Finally School is back in session.
My wife and I had made it through another summer with only a few permanent psychological scars,
and a couple of new minor facial twitches.
One of which I involuntarily tried out as my cranium passed dangerously close to this rather large colony of harvestmen.
Left is a crane fly (and no it is not a giant mosquito and no, they do not consume mosquitoes); center is a house spider and right is our main-man, the harvestman. All of these insects are commonly and confusingly referred to as “Daddy Long Legs”.
The true daddy long legs here is the harvestman which is an arachnid, but not a spider, and now my head is hurting.
Another new insect for me this week is this:
White-striped Longtail Skipper Butterfly
“Your suffering will be legendary for this ESP.”
These common and wild (pinhead) Buttonbushes
Everything looks good against the softening backdrop of the hardy bamboo muhly grass.
Like this crowd of tiny stone crop looking very ethereal in the late afternoon light.
Or perhaps it is a marauding army of tiny skeletons? Ahhh…
These yellow bitterweeds are creating a nice splash of color among the muhly in my hell strip,
as are purple fountain grasses that are starting to prime.
It is the time of the psychedelic beautyberry,
a time to get into shape for the winter?
“Give me five more irritating rodent!”
Other eventful events this week:
The crowning of Princess Salvia,
and the ripening of some red-hot tom-tom drums, (the Naboo percussion instrument of choice).
There was an event equally as hot this week…
The 22nd annual Austin hot-sauce festival.
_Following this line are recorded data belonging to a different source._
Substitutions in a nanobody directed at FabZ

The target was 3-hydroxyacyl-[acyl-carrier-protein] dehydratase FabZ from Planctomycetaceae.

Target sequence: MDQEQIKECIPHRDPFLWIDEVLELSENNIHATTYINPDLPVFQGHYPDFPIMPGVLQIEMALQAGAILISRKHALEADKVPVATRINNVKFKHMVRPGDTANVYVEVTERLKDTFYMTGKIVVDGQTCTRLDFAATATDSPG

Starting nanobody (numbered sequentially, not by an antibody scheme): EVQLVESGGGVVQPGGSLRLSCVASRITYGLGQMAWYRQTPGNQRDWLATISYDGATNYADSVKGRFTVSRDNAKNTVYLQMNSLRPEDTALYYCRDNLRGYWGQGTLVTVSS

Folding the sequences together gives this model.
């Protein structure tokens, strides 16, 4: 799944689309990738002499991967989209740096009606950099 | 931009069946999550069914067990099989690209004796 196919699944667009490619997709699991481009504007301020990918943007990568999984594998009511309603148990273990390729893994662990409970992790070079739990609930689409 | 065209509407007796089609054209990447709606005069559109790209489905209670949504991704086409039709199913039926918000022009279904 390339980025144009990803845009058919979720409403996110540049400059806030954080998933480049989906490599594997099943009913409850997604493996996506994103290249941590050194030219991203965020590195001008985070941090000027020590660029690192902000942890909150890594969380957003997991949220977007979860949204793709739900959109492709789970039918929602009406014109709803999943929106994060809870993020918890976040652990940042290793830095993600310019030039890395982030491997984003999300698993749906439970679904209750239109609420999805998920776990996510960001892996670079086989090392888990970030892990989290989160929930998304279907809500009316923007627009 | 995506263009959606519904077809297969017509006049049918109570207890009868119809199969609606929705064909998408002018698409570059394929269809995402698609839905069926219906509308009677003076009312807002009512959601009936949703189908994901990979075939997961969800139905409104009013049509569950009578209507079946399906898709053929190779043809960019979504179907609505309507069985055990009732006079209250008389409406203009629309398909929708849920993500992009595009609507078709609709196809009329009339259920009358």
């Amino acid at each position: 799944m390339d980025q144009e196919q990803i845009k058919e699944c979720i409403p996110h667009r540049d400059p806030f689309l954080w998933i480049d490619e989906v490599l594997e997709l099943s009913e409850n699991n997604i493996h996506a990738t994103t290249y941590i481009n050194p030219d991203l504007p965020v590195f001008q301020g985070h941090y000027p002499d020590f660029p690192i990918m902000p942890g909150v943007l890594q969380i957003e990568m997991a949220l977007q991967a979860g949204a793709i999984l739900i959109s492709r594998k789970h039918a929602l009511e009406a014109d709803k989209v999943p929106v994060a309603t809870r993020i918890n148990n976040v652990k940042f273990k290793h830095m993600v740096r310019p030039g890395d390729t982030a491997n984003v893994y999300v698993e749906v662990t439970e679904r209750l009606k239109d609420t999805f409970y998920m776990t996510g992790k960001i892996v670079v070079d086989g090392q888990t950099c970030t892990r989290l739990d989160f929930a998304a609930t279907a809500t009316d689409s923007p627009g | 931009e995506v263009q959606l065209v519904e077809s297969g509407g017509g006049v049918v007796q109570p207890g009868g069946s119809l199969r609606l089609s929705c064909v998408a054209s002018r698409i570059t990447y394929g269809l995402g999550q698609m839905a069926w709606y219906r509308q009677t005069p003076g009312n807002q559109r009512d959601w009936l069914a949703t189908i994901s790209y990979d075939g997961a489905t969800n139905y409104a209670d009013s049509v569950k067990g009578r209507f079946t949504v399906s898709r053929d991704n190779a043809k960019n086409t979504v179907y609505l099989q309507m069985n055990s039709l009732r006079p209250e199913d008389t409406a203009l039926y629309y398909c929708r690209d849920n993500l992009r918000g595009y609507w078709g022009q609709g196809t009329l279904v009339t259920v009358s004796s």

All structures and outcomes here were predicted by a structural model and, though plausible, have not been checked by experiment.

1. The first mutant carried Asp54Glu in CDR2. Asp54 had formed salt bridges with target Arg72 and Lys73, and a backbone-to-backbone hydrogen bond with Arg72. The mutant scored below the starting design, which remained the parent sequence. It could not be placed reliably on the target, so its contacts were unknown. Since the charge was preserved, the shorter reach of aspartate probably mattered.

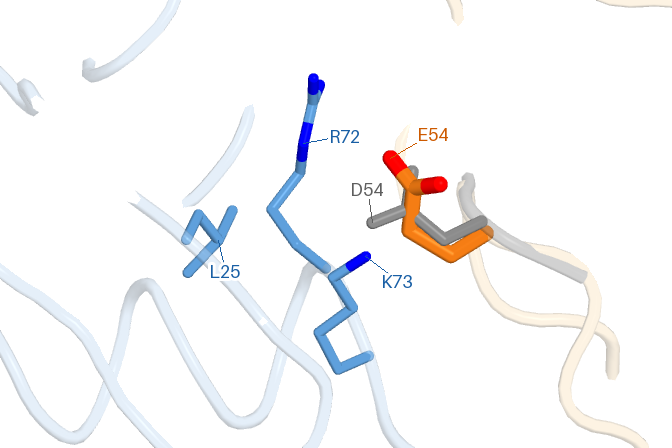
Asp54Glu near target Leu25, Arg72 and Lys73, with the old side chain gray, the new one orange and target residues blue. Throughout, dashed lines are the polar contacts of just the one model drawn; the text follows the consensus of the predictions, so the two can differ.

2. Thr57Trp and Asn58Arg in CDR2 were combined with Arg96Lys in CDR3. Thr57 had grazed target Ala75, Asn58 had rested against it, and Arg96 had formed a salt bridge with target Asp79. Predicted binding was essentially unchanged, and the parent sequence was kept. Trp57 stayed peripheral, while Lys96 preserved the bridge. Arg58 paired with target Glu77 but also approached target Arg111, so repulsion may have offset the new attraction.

This is where Texans eat some of the hottest hot sauce imaginable in some of the hottest temperatures imaginable, oh and was it hot this year.
One step outside of the above breezy structure after dipping a tortilla chip into some “Ass-Burn” hot sauce and trust me, you were…
I really do need to stop embedding this image.
The hot-sauce winners this year: http://www.austinchronicle.com/Market/HotSauce/
Ever wondered what happens to a stock tank full of King Tut papyrus if it is allowed to dry up and bake for a day in a large tin, under the Texas sun?
Not a pretty sight.
Some of these will recover when I soak the roots but a lot of these will need to be clipped back to the base.
Duranta erecta ‘Sapphire Showers’ (Picotee Sky Flower)
A die-back perennial here in central Texas, this shrub blooms sporadically all summer, give it plenty of room though, it is a sprawler. Supposedly it requires full sun, but this one performs admirably under the heavy shade canopy of my post oak.
Inspirational Images of the Week:
Yes folks it is another tiny cabin in the forest, what is my obsession with these structures?